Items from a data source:

*** Begin section ***

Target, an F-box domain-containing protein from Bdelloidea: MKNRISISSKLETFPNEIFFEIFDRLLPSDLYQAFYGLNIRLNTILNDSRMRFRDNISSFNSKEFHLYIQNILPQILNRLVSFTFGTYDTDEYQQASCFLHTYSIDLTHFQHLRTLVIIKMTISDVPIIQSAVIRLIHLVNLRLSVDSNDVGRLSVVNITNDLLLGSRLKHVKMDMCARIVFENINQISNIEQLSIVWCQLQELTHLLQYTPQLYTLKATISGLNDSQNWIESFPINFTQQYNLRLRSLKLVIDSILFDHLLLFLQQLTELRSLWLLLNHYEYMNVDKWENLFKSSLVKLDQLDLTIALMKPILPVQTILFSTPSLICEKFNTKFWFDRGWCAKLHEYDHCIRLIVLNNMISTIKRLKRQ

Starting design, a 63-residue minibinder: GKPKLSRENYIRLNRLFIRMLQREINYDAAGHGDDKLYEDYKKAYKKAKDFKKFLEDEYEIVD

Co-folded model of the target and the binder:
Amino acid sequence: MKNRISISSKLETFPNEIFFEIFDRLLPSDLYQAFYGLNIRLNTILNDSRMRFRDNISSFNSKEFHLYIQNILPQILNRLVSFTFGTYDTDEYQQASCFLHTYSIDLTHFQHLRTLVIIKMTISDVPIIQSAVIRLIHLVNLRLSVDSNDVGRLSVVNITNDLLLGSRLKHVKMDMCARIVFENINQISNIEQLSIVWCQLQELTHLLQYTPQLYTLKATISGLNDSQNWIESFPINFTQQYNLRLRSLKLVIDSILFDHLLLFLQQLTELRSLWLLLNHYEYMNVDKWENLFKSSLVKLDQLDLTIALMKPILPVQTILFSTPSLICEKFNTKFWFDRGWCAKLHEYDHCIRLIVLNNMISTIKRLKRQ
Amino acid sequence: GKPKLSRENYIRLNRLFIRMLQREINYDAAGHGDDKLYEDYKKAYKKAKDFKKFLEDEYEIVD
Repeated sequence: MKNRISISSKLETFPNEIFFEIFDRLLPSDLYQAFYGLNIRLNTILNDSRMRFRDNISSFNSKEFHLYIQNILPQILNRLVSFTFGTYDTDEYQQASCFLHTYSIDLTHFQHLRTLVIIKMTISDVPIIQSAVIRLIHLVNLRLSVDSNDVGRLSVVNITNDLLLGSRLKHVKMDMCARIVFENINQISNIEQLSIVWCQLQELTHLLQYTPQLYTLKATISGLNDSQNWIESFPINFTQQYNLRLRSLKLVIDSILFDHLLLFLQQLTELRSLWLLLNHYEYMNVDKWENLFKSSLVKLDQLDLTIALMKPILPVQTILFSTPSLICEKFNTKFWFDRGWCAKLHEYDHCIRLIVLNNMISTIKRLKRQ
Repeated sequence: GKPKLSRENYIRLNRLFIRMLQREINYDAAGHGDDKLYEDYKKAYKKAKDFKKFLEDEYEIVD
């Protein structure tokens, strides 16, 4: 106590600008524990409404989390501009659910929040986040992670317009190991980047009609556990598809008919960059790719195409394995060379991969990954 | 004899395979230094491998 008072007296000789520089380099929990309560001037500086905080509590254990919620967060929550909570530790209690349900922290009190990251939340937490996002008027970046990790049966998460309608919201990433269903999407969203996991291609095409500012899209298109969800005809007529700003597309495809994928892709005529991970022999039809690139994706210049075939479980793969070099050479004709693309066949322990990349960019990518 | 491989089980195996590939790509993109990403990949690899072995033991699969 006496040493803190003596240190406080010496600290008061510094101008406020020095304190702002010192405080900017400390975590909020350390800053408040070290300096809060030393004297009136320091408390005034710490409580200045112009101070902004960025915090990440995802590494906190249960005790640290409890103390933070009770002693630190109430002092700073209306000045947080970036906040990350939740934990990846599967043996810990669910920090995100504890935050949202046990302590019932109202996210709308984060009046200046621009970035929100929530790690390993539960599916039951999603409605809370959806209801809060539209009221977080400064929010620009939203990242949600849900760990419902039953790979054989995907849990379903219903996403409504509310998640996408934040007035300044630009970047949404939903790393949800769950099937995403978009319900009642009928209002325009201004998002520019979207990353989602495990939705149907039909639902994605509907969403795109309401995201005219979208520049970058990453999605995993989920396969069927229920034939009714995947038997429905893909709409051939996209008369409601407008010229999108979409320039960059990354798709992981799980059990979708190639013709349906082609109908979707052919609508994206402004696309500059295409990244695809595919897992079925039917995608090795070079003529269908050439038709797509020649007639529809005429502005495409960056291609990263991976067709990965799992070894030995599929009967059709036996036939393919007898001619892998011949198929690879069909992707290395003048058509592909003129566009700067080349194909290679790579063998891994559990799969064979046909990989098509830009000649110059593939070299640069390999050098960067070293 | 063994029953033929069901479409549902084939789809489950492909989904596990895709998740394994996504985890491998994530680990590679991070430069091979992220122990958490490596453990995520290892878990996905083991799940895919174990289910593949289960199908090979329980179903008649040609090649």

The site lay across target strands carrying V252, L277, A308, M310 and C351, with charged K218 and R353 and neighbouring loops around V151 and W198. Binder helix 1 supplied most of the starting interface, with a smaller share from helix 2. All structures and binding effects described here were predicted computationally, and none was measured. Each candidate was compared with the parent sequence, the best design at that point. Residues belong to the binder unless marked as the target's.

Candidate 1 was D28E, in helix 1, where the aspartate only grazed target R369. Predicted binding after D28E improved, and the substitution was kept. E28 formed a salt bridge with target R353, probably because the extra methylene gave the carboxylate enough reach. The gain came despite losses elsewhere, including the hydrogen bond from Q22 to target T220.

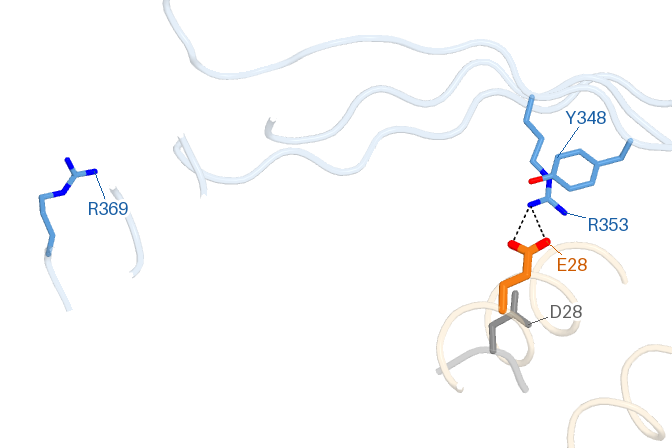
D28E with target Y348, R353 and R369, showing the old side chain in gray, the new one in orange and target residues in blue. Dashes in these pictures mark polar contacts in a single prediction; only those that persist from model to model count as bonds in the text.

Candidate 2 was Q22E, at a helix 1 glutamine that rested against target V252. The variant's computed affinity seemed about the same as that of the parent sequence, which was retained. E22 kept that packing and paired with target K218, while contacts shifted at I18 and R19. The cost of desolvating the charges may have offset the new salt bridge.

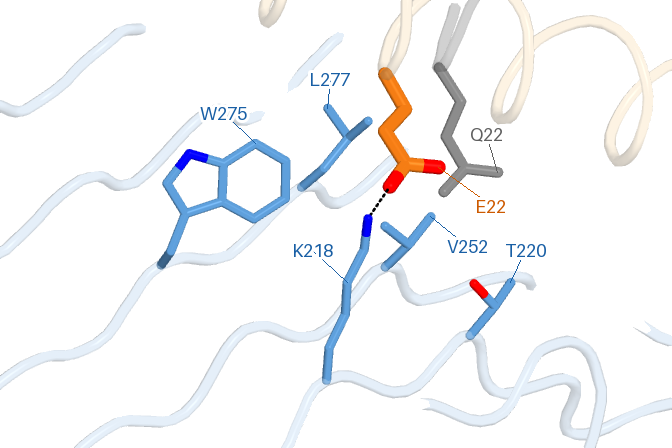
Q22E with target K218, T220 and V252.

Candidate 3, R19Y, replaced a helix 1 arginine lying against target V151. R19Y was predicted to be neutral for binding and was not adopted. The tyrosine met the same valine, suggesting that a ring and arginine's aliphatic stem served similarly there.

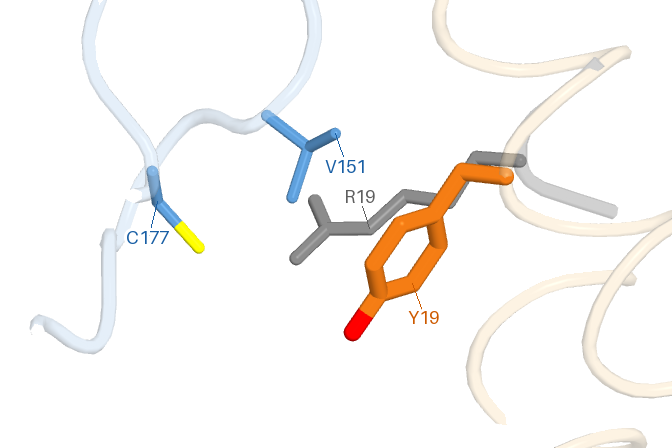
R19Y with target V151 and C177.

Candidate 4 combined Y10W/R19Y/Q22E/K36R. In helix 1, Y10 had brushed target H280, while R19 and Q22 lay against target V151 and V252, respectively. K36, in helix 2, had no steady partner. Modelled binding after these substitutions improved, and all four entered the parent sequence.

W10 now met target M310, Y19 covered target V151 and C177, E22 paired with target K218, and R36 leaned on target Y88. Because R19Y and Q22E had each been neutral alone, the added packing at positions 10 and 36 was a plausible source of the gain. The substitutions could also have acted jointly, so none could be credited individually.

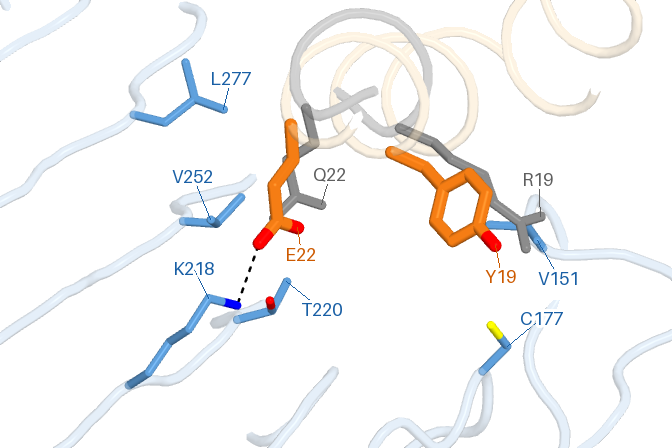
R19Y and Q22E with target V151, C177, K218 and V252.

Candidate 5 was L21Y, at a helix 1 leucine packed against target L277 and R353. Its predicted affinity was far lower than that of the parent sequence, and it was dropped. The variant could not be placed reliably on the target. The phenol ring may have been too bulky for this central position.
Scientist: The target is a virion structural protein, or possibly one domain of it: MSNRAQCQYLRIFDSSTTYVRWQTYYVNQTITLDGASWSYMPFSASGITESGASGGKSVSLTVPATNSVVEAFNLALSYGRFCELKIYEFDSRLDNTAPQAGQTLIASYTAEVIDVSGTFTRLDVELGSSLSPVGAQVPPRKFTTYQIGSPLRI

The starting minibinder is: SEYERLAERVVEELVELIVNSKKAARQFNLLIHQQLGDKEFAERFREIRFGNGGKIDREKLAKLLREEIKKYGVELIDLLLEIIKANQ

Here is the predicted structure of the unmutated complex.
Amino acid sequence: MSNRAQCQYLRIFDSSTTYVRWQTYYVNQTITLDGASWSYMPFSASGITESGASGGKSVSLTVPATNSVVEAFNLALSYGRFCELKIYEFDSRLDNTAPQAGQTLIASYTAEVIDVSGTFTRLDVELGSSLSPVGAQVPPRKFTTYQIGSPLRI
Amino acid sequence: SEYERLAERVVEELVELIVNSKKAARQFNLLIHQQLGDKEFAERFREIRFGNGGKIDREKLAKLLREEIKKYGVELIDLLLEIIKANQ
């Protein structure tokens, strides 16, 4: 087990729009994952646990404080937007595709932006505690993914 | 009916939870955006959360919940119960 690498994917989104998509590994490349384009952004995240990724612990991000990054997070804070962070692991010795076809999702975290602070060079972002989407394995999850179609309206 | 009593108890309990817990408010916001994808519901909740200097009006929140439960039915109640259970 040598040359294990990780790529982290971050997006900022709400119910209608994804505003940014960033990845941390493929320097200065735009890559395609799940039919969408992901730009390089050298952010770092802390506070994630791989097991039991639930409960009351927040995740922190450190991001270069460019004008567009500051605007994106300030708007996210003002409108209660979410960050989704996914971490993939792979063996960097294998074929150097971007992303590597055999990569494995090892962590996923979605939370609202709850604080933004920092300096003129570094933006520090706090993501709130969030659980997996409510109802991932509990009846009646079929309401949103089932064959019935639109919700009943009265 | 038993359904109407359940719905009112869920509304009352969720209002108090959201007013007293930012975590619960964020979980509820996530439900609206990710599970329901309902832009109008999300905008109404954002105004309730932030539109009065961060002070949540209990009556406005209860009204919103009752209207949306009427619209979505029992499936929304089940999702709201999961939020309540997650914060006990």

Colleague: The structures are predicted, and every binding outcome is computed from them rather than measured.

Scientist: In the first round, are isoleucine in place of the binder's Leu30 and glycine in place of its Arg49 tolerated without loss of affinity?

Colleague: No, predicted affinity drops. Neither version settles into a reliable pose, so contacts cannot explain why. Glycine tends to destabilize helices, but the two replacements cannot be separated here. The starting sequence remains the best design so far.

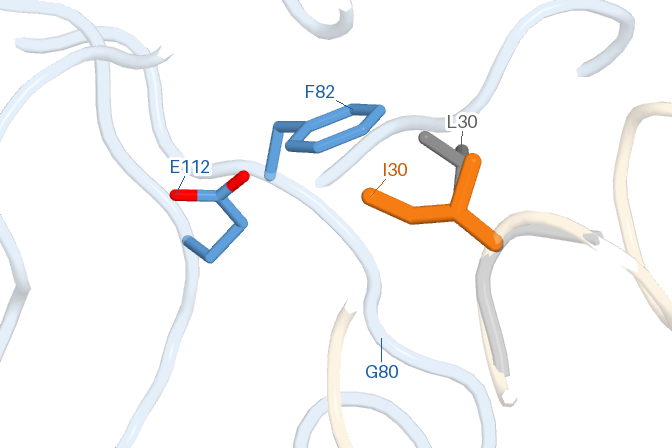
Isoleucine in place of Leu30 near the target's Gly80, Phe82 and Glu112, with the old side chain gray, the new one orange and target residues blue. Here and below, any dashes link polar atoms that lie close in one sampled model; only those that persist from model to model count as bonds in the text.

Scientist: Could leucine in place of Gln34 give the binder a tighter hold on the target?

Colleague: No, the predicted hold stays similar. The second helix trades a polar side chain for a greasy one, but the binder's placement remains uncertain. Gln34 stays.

*** End section ***

■ What the exercise asks:
With pictures excluded, reproduce exactly the lines above from the one containing "Candidate 3, R19Y, replaced" down to the one containing "Candidate 5 was", those two included.

■ Task output:
Candidate 3, R19Y, replaced a helix 1 arginine lying against target V151. R19Y was predicted to be neutral for binding and was not adopted. The tyrosine met the same valine, suggesting that a ring and arginine's aliphatic stem served similarly there.

R19Y with target V151 and C177.

Candidate 4 combined Y10W/R19Y/Q22E/K36R. In helix 1, Y10 had brushed target H280, while R19 and Q22 lay against target V151 and V252, respectively. K36, in helix 2, had no steady partner. Modelled binding after these substitutions improved, and all four entered the parent sequence.

W10 now met target M310, Y19 covered target V151 and C177, E22 paired with target K218, and R36 leaned on target Y88. Because R19Y and Q22E had each been neutral alone, the added packing at positions 10 and 36 was a plausible source of the gain. The substitutions could also have acted jointly, so none could be credited individually.

R19Y and Q22E with target V151, C177, K218 and V252.

Candidate 5 was L21Y, at a helix 1 leucine packed against target L277 and R353. Its predicted affinity was far lower than that of the parent sequence, and it was dropped. The variant could not be placed reliably on the target. The phenol ring may have been too bulky for this central position.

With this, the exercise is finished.